Закрыв фанеру, он однакоже перестал улыбаться. Во взгляде его на товарища, спешно гримировавшегося под обер-кондуктора, засветилось что-то жалобное.

- Срамота, Сорроу, срамота и неудача! Все шло как по маслу, начиная с этого дурня-проводника, который нанюхался понюшки, как кот валерьянки. Я пропускал публику честь-честью, отрывая купоны. Зеркалка у меня на шее фотографировала каждого, как обезьянка. И вот, не успело дойти до него…

- До майора Кавендиша?

- Ну да, до этого чортова майора, как в глаза мне метнулась щепотка пыли, словно от ветра. А потом, Сорроу…

- Ну?

- Протерев глаза, я - сказать тебе по чести - на секунду сам закрыл их!

Боб Друк мечтательно смежил ресницы. По лицу его разлилась немецкая сладость.

- Я закрыл их, потому что, Сорроу, красота этой женщины ошеломила, ослепила, обсверкала меня! Представь себе молодую красавицу-турчанку, жену этого проклятого Кавендиша, в полном анфасе и без чадры. Она держала в руках билеты. Зеркалка нащелкала ее четыре раза. "Мой муж, майор, не совсем здоров. Он прошел в купе, не беспокойте его" - сказала она по-немецки, а я…

- А ты, Боб, как трижды олух, как старый дамский ридикюль, как месопотамский осел, поверил ей и не придумал повода, чтоб заглянуть в купе. Ты не сделал главного, для чего союз прислал тебя в Гамбург?

- Ну да, - угрюмо ответил Боб Друк, - посмотрел бы я, кто это сделал бы на моем месте!

- Ты хочешь сказать, что ты так и не видел майора Кавендиша?

- Ни в лицо, ни в профиль, ни в спину, дружище. Успокойся! Время еще есть. В Гаммельштадте я обязан вручить ему в собственные руки телеграмму!

- Плох тот парень, кто надеется на завтра, Друк! - угрюмо ответил Сорроу: - тебе было сказано: сфотографировать майора при посадке. А ты что сделал? Ты позволил пустить себе пыль в глаза в прямом и переносном смысле, да после всего этого смерча не раздобыл вдобавок ни единой приметы майора!

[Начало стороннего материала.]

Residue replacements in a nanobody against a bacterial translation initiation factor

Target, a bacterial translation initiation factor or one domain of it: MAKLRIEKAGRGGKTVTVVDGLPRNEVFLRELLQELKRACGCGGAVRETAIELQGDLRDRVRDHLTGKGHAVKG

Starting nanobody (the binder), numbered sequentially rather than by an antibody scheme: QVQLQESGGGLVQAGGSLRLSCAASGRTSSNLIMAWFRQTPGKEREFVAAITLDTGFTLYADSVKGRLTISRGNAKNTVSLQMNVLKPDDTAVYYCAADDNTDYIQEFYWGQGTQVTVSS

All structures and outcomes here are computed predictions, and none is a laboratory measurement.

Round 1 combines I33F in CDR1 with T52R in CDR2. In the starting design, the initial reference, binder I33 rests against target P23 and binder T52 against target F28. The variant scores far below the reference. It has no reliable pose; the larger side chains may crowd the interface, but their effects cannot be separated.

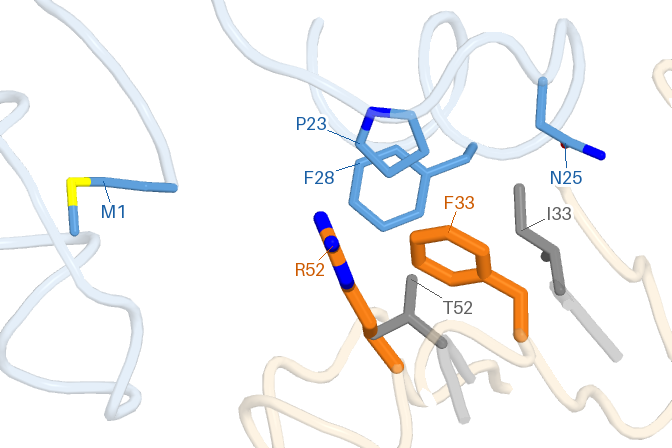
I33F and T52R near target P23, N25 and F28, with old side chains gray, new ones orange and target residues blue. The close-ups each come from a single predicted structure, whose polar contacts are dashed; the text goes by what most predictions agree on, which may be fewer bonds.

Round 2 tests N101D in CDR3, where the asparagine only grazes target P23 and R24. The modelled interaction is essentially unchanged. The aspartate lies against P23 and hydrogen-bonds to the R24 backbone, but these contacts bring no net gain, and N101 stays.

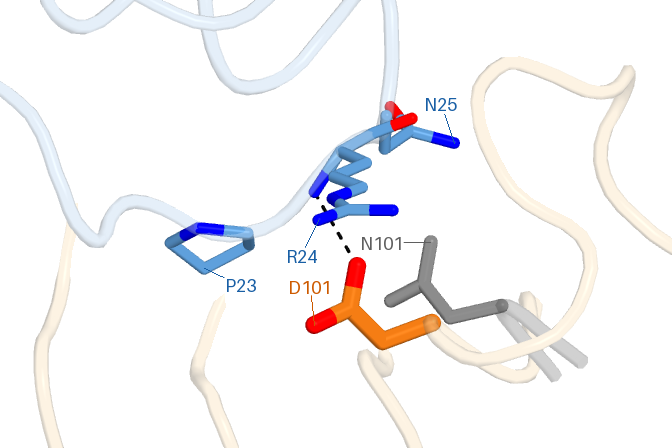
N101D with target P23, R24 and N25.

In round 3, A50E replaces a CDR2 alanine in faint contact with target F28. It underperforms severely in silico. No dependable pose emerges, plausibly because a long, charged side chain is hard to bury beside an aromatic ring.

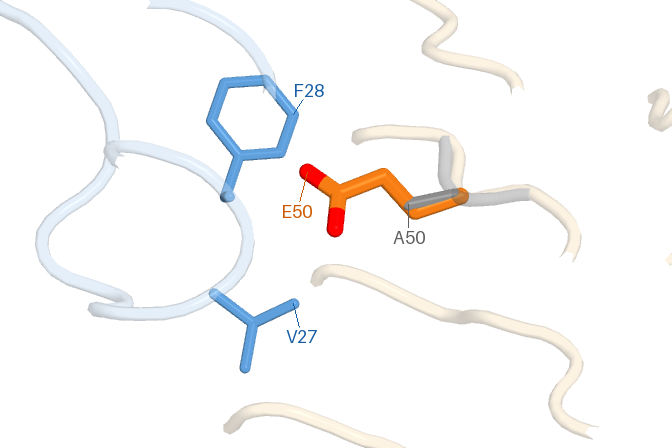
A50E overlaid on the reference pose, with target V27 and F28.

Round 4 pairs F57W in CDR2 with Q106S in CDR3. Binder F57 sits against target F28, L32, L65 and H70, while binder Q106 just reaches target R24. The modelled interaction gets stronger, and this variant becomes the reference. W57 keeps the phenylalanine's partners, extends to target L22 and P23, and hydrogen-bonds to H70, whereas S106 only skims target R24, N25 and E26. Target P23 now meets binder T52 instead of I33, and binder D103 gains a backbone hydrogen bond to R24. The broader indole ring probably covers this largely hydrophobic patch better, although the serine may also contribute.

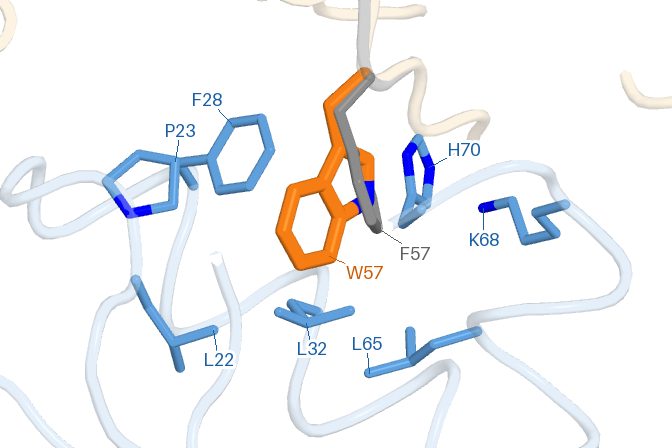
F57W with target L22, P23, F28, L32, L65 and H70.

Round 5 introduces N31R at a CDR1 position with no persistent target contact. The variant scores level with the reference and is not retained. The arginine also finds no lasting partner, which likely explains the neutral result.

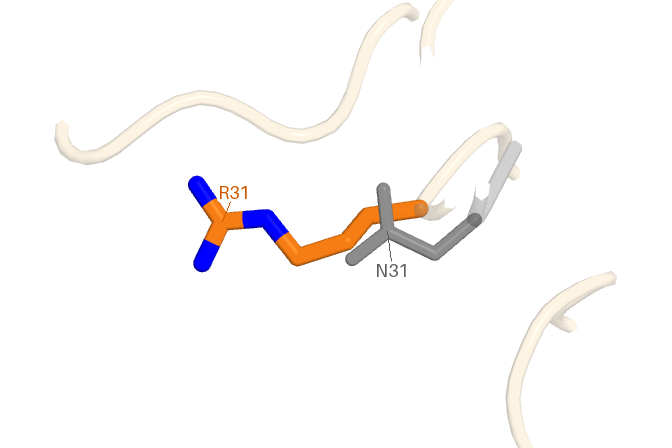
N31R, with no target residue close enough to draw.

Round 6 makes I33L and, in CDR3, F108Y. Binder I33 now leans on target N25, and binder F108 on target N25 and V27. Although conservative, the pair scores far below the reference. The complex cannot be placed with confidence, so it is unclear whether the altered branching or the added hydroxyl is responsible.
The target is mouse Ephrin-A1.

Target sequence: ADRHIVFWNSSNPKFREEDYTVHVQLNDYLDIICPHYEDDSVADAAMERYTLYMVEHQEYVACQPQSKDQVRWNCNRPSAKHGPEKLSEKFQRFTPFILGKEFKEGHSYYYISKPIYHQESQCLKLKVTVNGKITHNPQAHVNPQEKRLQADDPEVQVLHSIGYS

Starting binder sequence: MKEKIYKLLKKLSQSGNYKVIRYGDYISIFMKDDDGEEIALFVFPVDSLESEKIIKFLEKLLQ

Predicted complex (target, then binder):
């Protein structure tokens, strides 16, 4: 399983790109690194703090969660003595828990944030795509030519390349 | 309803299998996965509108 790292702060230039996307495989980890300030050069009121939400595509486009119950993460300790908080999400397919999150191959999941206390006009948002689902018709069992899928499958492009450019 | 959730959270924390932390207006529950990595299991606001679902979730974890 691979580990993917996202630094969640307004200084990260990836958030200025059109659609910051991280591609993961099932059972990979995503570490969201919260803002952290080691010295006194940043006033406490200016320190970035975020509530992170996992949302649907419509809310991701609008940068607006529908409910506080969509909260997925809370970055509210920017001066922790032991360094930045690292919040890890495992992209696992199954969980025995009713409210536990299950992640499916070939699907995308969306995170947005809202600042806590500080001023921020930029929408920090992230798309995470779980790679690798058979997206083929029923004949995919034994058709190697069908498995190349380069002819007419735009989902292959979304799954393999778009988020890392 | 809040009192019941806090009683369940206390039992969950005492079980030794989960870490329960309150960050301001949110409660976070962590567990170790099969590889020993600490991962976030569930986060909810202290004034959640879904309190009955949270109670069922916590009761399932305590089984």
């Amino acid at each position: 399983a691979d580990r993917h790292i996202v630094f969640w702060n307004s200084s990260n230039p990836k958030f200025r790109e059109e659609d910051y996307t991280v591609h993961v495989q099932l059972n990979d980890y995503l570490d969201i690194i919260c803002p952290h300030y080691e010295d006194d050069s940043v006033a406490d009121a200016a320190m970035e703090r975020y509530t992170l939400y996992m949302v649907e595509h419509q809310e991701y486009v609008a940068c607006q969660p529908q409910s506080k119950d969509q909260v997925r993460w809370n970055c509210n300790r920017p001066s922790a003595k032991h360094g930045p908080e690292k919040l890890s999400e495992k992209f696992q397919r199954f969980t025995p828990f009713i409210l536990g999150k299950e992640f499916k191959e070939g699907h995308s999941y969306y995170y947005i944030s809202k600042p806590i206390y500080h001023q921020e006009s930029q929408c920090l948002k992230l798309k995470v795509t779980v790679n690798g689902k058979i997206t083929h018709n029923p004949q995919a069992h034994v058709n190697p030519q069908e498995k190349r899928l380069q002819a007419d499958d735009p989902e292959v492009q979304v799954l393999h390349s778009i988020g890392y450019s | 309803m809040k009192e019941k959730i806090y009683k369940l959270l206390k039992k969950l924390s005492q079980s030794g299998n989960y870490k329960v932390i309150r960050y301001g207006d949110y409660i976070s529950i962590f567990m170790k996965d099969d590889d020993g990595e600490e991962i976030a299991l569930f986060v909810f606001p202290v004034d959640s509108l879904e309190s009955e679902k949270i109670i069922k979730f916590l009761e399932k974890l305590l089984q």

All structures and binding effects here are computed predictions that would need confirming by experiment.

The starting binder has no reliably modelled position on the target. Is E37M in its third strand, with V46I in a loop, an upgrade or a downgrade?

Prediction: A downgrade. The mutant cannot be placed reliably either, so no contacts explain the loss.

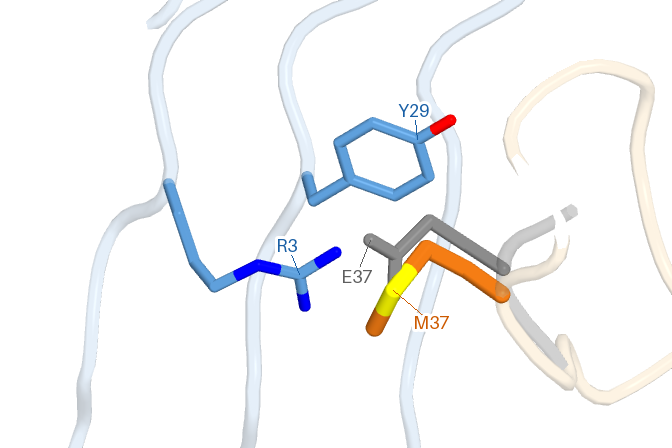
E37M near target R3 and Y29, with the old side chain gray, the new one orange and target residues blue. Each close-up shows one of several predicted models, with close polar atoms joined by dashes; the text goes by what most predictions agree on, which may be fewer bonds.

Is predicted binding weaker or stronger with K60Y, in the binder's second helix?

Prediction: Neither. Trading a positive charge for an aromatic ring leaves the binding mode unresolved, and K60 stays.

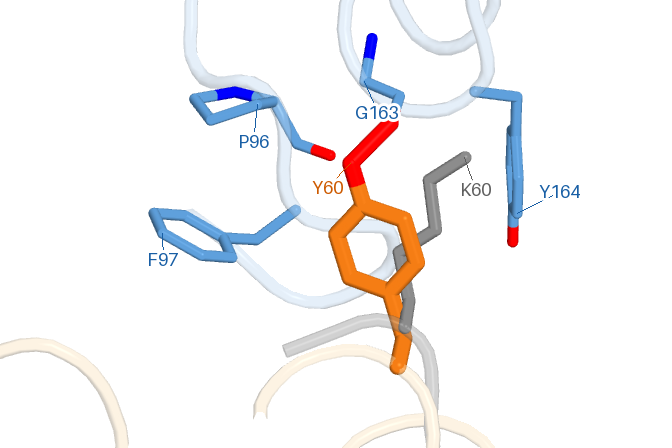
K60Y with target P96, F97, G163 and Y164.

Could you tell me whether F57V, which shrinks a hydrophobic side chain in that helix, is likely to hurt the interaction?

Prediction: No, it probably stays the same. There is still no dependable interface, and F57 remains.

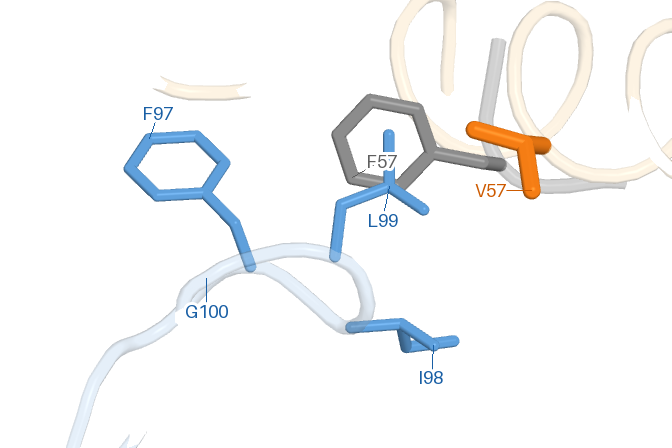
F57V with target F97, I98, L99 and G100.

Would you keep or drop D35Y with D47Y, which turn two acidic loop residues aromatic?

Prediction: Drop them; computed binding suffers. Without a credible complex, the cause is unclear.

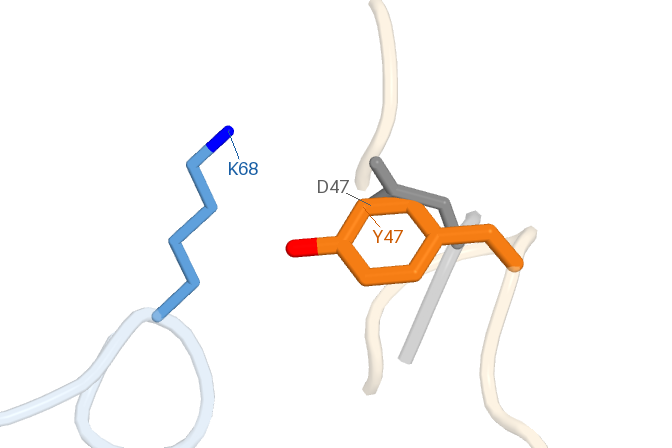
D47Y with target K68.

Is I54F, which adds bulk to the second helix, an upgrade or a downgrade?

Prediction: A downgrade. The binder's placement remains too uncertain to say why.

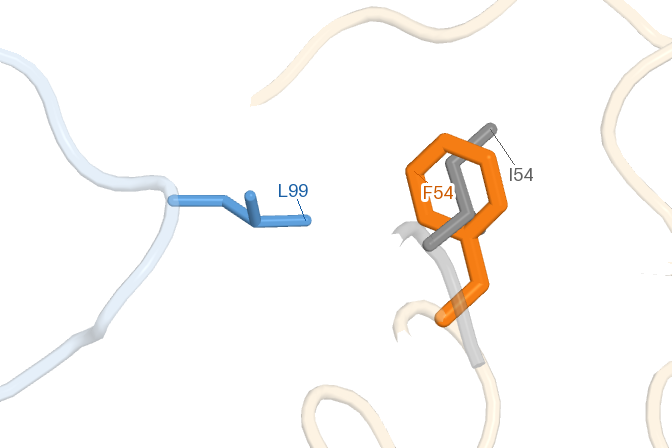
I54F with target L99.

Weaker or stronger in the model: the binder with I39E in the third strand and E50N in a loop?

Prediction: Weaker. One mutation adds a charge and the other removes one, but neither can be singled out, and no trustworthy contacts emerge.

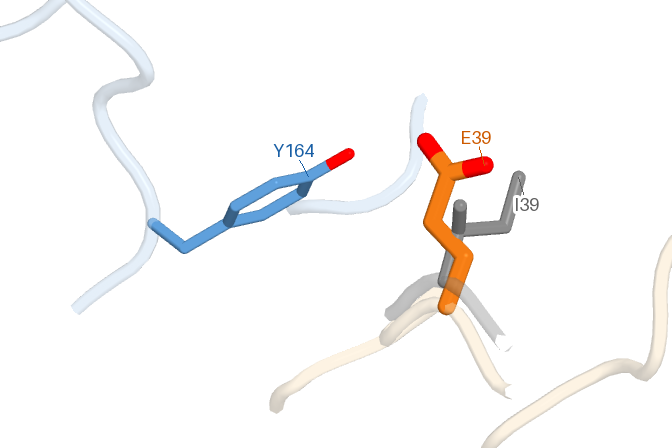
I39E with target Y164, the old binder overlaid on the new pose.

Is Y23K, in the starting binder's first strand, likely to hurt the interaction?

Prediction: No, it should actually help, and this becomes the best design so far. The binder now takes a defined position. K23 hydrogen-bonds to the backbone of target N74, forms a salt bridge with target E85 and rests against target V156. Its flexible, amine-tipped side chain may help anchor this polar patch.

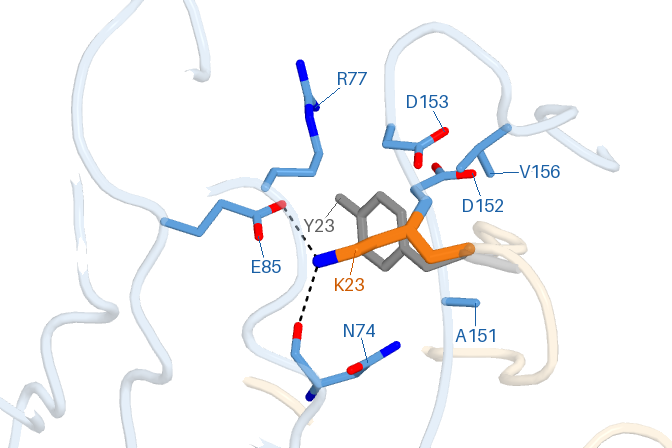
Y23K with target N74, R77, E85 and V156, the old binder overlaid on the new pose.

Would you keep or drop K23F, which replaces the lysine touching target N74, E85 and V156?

Что правда - то правда. Ни единой приметы от проклятого майора не имелось в руках не только у Боба Друка. Никто из союза Месс-менд не видел майора ни в натуральную, ни в живописную величину. Этот замечательный джентльмен, вызвавший только на днях величайший скандал в английском парламенте, никогда и нигде, даже в американском журнале Утка-Ревю, не появлялся сфотографированным: до скандала - потому что он еще не был знаменит и даже не был известен, а после скандала - потому что печатать его фотографию было строжайше запрещено, а сам майор был заклеймен ужасным именем вероотступника.

С тяжелым укором глядя на Боба, сидел Сорроу в уголку дивана и помалкивал. Вечер за окном сменился глубокой душистой германской ночью, которую так и хотелось назвать мифологической - по ненатуральной величине звезд да зловещей и молчаливой густоте леса, когда-то прятавшей германцев Тацита. За дверью купе золотистый плюшевый сумрак, забрызганный дрожью лампочек в розово-желтых лепестках хрусталя, тоже молчал, убаюканный ровным качаньем поезда. Пассажиры, по-видимому, спали, и даже киноартисты прикрыли свои купе.

- Вообще, Сорроу, - начал Боб Друк виноватым голосом, - я понять не могу, с какой стати майору уделяется столько внимания. Этот провинциальный старый ловелас, не стоящий, уж конечно, ни единого ноготка своей восхитительной…

Сорроу встал и подошел к окну. Он подымил в раскрытую ночь трубочкой. Он повернулся к Бобу и посмотрел на него. Взгляд Сорроу был в высшей степени серьезен.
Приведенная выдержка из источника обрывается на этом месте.